Static fatigue describes how prolonged and constant cyclic stress weakens a material until it breaks apart, which is called failure.[1] It is sometimes called "delayed fracture".[2] This damage happens at a smaller stress level than the stress level needed to create a normal tensile fracture.[2] Static fatigue can involve plastic deformation[3] or crack growth.[4][5] For example, repeated stress can create small cracks that grow and eventually break apart plastic,[6] glass,[7] and ceramic[8] materials. The material reaches failure faster by increasing cyclic stress. Static fatigue varies with material type and environmental factors such as moisture presence[9] and temperature.[10][11]

Applications

Static fatigue tests can estimate a material’s lifetime[12] and hardness to different environments[13].  However, measuring a static fatigue limit takes a long time, and it is hard to measure a material’s true static fatigue limit with full certainty.[12]

Typical occurrence
Crack growth progression in a glass rod under cyclic stress (denoted by arrows). (1) shows the first crack. The cracks grow in (2) & (3) until the rod breaks in (4).

Stress corrosion cracking
Main article: Stress corrosion cracking

Stress corrosion cracking (SCC) happens when a stressed material is in a corrosive (chemically destructive) environment.[14] One example of SSC embrittlement is when moisture increases static fatigue effects in glass.[15] SCC is also seen in hydrogen embrittlement,[16][17] embrittlement of some polymers,[18] and more.
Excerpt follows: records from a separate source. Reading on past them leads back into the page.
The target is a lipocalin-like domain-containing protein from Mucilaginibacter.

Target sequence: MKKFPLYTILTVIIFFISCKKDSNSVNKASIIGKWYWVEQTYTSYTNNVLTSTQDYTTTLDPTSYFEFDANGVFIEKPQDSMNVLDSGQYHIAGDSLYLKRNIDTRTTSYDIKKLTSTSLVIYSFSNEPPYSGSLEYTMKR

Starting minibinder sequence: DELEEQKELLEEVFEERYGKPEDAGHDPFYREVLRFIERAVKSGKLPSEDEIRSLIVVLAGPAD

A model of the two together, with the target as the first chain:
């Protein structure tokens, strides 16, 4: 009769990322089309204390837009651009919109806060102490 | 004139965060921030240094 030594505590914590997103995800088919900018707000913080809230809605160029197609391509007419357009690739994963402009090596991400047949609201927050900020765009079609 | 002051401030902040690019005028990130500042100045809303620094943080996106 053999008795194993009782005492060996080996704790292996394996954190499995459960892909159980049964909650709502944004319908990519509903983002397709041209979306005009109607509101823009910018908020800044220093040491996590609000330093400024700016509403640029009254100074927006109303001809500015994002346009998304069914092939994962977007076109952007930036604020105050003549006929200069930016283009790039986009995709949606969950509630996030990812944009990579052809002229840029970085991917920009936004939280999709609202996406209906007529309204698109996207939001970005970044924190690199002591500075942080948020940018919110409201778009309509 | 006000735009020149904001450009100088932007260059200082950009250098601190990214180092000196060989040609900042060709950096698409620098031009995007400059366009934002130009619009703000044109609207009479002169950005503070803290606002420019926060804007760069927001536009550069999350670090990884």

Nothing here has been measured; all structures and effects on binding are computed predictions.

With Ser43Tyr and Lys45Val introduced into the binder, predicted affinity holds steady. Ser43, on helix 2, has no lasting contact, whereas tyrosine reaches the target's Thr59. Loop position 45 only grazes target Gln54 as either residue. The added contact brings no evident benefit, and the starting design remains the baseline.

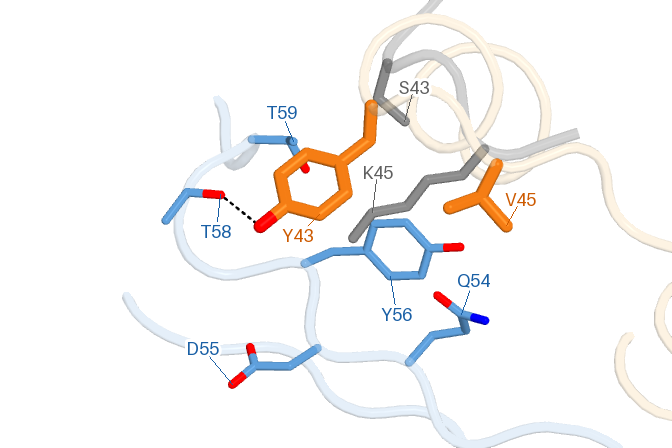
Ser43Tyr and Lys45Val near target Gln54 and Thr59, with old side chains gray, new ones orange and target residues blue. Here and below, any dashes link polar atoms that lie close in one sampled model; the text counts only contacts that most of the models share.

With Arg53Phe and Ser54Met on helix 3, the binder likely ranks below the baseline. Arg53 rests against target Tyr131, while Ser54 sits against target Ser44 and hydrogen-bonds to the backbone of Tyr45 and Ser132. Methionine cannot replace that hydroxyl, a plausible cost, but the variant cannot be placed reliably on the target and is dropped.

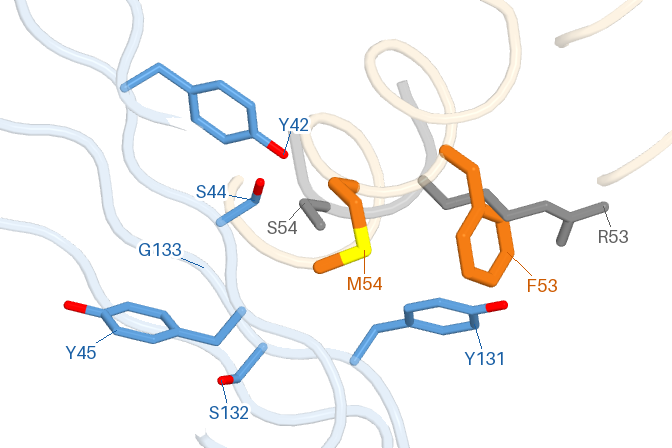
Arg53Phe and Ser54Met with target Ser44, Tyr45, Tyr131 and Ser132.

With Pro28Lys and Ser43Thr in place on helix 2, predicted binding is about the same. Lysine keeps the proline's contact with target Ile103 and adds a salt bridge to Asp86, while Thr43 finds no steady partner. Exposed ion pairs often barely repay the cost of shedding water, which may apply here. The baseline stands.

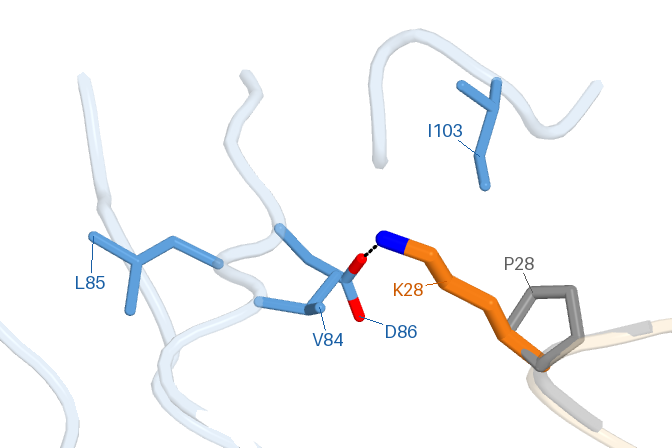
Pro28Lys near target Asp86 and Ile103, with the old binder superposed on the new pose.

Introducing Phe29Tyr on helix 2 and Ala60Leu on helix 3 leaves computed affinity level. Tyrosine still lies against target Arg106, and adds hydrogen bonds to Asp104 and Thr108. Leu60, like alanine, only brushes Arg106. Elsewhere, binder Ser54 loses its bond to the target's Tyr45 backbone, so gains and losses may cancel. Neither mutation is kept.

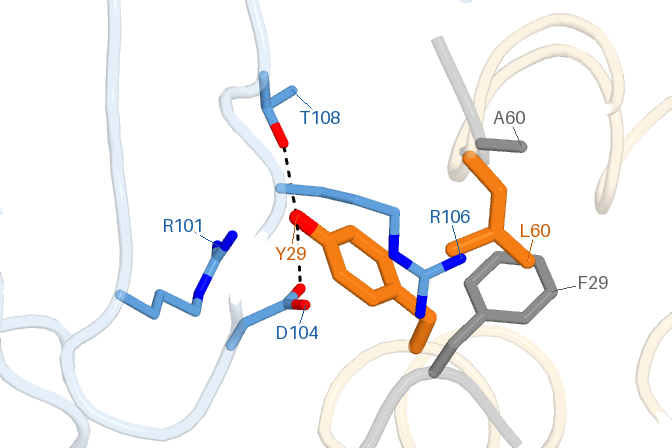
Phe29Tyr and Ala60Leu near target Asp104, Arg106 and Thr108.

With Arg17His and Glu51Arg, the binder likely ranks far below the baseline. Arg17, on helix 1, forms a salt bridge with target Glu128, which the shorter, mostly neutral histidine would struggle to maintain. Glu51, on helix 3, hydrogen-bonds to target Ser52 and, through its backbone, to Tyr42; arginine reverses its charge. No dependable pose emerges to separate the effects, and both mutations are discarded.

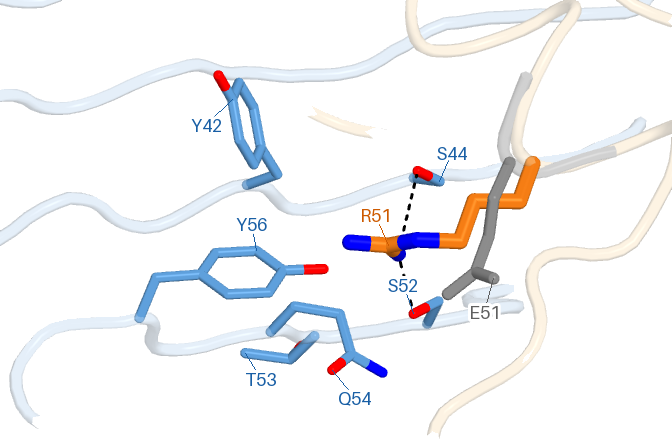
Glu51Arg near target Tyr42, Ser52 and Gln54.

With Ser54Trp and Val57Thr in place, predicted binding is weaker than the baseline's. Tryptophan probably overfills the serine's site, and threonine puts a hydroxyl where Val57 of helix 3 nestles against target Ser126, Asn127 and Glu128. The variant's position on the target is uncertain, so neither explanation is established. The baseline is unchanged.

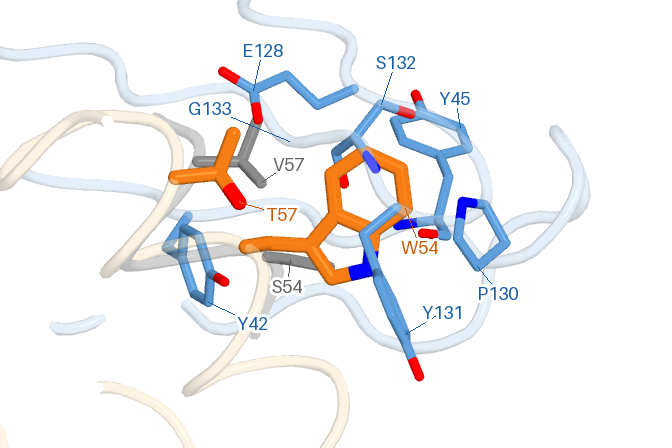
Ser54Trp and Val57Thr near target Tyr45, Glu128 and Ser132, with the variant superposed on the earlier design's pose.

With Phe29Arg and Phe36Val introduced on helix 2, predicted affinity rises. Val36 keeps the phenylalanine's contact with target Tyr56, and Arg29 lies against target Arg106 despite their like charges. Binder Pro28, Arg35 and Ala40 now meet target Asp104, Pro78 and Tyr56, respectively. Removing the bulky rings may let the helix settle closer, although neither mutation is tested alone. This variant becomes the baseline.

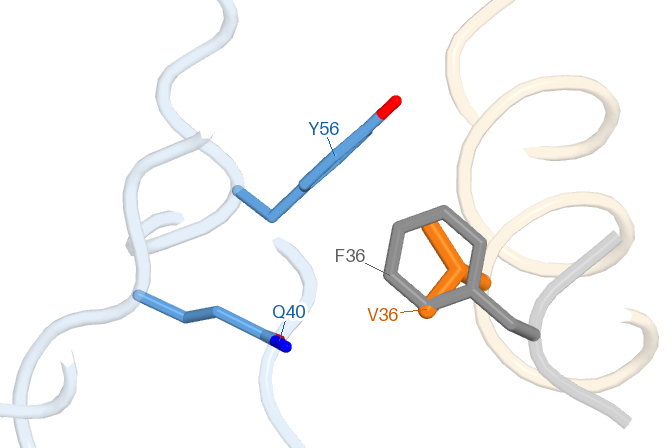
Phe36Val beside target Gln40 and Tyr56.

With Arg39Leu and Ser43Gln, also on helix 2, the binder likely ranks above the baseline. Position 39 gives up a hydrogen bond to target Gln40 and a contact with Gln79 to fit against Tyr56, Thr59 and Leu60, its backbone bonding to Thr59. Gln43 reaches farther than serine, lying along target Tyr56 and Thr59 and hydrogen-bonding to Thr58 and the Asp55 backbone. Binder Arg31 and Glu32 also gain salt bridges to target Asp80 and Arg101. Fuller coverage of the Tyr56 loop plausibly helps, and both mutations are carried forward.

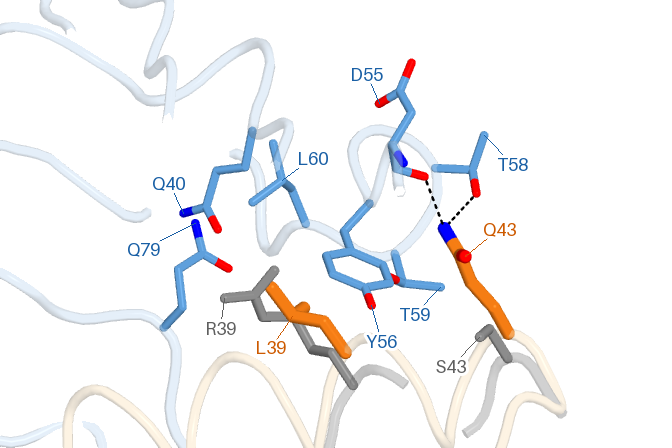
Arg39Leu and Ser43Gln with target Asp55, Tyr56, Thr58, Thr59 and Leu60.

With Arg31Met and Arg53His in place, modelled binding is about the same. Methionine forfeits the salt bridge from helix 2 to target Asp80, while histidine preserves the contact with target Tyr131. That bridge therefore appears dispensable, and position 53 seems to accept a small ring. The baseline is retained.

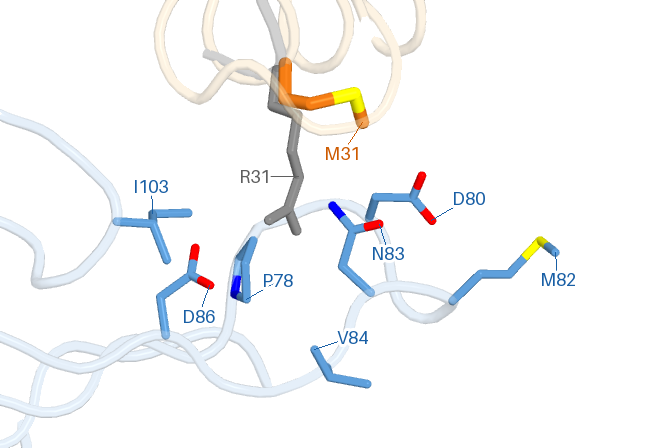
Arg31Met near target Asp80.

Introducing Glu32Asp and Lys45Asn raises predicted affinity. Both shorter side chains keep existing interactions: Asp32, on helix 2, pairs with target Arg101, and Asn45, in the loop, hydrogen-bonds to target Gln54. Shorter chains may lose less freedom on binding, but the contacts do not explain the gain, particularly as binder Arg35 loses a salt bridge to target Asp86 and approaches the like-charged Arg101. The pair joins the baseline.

Plastic Deformation (Plastic Flow)

Plastic deformation happens when stresses flatten, bend, or twist a material until it no longer returns to its original shape.[19] This can create several cracks in the material and decrease its lifetime.[3]

Examples of Static Fatigue and Stresses on Materials

Plastic pipes under water or other fluids experience hydrodynamic forces resulting in fatigue.[20] The pipes reach failure sooner with higher temperature or increased exposure to aggressive substances.[20] For static fatigue tests, rotating machines apply weight on the material under study causing it to bend in different directions, which weakens the material overtime.[21]

References
  1. In Materials, Woodhead Publishing (2010). Guedes, Rui Miranda (ed.). Creep and Fatigue in Polymer Matrix Composites (1st ed.). Woodhead Publishing. ISBN 9780081014585.
  2. Pelleg, Josh (2021). Cyclic Deformation in Oxides, Carbides, and Nitrides. Vol. 22. Springer. pp. 495–511. doi:10.1007/978-3-030-86118-6_15. ISBN 978-3-030-86118-6. S2CID 244421914.
  3. Wang, G.S.; Blom, A.F. "Effect of Large Local Plastic Flow on the Fatigue Life of Metallic Materials". Aeronautics Division via The Swedish Defence Research Agency.
  4. Courtney, Thomas H. (2005-12-16). Mechanical Behavior of Materials: Second Edition. Waveland Press. ISBN 9781478608387.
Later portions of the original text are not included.